● **The task**
Pull every line containing the word "explains" from the records.

### Records for this exercise

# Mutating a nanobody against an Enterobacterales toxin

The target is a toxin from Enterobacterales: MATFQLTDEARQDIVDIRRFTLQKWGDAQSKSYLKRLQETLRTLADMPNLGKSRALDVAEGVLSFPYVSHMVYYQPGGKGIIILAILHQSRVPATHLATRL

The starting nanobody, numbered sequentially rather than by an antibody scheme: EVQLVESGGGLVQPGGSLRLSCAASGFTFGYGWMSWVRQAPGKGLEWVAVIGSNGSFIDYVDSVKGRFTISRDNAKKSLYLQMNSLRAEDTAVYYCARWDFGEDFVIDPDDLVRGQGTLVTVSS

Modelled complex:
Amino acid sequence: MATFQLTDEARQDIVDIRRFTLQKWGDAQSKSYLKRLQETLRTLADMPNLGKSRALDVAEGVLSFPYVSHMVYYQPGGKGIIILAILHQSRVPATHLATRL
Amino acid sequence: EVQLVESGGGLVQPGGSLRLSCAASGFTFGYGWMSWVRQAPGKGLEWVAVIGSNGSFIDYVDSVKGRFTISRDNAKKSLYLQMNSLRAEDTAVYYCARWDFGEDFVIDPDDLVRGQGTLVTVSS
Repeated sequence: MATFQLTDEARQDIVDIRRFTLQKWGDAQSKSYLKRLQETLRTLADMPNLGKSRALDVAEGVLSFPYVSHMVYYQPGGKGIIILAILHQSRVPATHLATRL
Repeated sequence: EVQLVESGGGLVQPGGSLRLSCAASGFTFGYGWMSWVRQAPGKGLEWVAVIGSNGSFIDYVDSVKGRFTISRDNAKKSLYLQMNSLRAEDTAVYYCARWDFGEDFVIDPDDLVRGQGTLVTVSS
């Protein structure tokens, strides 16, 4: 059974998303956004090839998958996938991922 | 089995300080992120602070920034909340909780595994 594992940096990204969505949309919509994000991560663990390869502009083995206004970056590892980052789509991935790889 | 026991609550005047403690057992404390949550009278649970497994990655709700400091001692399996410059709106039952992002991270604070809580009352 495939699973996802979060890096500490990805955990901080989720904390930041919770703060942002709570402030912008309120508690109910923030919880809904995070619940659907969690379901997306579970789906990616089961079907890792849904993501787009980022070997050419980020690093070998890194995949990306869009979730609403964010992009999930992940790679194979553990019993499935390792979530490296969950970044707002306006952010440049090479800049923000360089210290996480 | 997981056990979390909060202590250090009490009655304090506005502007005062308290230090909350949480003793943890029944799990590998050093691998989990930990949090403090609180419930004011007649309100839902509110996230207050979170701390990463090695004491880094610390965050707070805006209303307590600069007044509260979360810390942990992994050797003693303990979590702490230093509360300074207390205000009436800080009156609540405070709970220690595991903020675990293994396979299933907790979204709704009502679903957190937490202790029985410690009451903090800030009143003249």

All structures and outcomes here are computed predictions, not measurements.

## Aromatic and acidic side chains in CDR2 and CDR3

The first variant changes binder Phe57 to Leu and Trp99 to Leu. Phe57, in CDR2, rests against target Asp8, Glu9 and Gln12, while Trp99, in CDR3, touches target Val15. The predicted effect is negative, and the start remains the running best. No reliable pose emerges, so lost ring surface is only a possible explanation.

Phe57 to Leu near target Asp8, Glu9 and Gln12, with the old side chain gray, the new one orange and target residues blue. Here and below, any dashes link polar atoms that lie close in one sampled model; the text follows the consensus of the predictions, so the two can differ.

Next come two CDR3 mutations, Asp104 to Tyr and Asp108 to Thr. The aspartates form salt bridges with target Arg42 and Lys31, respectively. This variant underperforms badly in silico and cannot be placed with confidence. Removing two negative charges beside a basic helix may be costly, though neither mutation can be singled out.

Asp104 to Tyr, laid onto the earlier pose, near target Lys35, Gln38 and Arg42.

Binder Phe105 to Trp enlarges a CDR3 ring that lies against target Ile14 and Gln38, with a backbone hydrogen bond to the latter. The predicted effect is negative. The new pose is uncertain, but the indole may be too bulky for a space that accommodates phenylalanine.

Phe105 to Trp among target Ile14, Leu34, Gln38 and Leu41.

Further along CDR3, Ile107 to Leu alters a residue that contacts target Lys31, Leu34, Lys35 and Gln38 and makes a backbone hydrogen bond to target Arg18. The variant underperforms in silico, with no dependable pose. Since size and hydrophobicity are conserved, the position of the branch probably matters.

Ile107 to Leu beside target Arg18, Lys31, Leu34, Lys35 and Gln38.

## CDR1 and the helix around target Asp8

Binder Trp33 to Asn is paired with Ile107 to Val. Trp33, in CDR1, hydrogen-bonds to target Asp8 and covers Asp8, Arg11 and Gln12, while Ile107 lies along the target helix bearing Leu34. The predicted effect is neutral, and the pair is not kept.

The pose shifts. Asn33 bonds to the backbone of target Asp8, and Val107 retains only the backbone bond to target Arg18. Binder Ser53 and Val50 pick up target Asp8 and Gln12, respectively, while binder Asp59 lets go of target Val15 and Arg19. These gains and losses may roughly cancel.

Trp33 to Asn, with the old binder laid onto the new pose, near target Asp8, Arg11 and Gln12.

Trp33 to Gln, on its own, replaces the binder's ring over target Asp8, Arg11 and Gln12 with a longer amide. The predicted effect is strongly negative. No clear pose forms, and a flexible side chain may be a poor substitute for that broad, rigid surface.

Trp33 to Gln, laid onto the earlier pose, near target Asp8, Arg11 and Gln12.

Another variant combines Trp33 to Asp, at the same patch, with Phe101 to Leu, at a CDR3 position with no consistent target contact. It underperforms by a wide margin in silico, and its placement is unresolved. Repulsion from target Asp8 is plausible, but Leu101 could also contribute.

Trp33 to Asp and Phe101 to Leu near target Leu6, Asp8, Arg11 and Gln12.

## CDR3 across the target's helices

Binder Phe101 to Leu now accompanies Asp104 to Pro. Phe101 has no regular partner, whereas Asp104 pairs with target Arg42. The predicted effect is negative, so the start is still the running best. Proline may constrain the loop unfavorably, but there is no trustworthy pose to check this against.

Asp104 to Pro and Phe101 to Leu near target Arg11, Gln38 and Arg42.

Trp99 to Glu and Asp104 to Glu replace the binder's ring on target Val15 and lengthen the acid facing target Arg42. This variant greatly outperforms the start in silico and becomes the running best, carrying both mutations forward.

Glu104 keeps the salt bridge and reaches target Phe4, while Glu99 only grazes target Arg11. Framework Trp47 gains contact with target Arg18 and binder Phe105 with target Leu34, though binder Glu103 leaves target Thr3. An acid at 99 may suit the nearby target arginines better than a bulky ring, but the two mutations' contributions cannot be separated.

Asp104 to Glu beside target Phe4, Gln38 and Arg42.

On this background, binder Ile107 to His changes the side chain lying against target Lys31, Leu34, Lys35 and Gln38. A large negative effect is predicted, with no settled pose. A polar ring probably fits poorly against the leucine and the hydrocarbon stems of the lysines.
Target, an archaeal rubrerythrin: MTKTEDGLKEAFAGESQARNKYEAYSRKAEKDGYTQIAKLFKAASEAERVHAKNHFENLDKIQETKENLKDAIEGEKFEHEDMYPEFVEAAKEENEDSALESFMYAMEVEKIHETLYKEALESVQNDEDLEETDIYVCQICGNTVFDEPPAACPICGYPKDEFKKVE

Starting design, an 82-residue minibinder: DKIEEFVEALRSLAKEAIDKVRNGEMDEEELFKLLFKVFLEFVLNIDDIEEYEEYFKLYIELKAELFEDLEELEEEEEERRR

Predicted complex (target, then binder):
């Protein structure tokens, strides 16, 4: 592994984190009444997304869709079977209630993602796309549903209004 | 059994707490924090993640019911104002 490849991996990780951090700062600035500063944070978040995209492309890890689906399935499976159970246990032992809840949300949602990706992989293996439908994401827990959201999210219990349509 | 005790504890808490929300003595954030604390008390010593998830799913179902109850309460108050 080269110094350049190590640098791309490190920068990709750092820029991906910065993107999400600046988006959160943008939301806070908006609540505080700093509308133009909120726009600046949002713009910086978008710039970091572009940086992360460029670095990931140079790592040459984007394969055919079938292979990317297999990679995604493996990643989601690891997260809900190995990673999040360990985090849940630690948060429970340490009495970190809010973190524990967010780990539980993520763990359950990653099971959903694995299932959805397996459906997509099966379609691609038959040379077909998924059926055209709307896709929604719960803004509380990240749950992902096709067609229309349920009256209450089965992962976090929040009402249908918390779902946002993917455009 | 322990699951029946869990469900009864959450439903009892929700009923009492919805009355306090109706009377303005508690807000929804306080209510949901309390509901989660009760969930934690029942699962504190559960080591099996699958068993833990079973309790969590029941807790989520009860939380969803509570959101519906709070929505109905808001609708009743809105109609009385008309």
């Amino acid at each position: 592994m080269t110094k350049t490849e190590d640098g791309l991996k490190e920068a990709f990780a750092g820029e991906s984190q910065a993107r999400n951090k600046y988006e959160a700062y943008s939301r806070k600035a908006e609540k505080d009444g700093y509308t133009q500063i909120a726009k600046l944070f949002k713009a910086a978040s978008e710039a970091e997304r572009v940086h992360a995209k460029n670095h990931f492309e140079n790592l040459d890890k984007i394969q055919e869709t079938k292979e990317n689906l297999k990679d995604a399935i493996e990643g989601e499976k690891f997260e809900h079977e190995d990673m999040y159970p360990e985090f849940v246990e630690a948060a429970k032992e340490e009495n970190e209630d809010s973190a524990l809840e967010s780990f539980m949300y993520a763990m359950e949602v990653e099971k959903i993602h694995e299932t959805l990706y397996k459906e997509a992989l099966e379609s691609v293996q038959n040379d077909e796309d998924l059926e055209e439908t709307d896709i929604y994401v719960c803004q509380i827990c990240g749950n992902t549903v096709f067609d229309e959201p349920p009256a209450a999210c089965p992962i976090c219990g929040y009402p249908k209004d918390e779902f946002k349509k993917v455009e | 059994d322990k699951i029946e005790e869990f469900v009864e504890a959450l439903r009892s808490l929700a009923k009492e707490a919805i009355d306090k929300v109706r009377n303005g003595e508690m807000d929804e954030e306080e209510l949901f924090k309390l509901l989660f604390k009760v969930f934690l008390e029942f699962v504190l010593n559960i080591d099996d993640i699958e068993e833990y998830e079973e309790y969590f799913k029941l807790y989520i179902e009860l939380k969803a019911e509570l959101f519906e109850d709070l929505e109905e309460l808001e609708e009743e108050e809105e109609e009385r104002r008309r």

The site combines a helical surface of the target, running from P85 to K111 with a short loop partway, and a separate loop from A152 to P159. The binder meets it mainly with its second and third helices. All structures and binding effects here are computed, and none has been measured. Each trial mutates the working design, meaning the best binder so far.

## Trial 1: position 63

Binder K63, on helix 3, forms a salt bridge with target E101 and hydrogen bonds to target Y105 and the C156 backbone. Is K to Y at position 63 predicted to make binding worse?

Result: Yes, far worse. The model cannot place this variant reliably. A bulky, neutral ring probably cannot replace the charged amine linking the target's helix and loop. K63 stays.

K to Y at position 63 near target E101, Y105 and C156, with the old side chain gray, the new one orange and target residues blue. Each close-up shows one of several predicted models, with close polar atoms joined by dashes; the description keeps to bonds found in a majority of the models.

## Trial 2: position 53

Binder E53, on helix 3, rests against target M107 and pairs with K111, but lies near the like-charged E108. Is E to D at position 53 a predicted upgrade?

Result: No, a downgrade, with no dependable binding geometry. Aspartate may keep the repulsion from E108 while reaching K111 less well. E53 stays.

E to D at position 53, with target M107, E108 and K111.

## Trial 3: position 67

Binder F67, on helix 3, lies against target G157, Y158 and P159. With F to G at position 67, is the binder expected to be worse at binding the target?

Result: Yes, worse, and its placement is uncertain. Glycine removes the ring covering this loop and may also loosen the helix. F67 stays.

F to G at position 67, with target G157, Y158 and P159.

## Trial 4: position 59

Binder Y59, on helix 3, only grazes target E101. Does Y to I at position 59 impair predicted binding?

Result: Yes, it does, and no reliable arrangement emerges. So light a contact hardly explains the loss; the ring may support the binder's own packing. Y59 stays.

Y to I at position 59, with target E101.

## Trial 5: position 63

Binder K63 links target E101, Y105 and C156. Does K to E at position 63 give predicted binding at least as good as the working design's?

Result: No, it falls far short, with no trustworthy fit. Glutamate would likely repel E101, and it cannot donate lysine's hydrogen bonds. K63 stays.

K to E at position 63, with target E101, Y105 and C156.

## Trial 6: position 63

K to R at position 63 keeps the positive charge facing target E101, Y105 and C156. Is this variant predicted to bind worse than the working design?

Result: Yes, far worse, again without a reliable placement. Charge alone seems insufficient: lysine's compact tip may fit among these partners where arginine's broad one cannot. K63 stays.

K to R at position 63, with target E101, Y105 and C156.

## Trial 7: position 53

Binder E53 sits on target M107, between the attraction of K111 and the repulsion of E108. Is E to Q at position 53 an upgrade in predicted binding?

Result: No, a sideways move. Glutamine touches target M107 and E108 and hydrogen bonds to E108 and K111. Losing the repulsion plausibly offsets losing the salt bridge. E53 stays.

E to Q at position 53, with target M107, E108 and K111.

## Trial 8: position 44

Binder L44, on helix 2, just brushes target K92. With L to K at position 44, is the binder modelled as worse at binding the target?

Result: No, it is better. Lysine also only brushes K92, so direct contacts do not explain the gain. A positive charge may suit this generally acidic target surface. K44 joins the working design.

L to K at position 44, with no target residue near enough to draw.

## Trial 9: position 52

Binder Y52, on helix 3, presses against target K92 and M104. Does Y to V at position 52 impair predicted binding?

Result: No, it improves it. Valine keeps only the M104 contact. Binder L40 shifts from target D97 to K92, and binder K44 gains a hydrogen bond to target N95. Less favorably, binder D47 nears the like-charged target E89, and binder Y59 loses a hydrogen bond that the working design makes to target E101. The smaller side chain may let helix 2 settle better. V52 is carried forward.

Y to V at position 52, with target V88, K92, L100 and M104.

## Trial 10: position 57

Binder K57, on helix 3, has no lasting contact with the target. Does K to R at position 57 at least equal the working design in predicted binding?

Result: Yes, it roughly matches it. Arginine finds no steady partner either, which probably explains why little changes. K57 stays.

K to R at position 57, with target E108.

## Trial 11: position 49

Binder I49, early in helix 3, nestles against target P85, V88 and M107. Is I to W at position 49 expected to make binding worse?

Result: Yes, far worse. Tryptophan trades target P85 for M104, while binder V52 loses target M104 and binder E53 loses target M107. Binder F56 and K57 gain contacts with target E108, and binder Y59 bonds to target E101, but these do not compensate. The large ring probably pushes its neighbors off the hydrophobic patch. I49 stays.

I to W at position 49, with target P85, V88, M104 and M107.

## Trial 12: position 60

######

● **Task answer**
Result: Yes, it does, and no reliable arrangement emerges. So light a contact hardly explains the loss; the ring may support the binder's own packing. Y59 stays.
Result: Yes, it roughly matches it. Arginine finds no steady partner either, which probably explains why little changes. K57 stays.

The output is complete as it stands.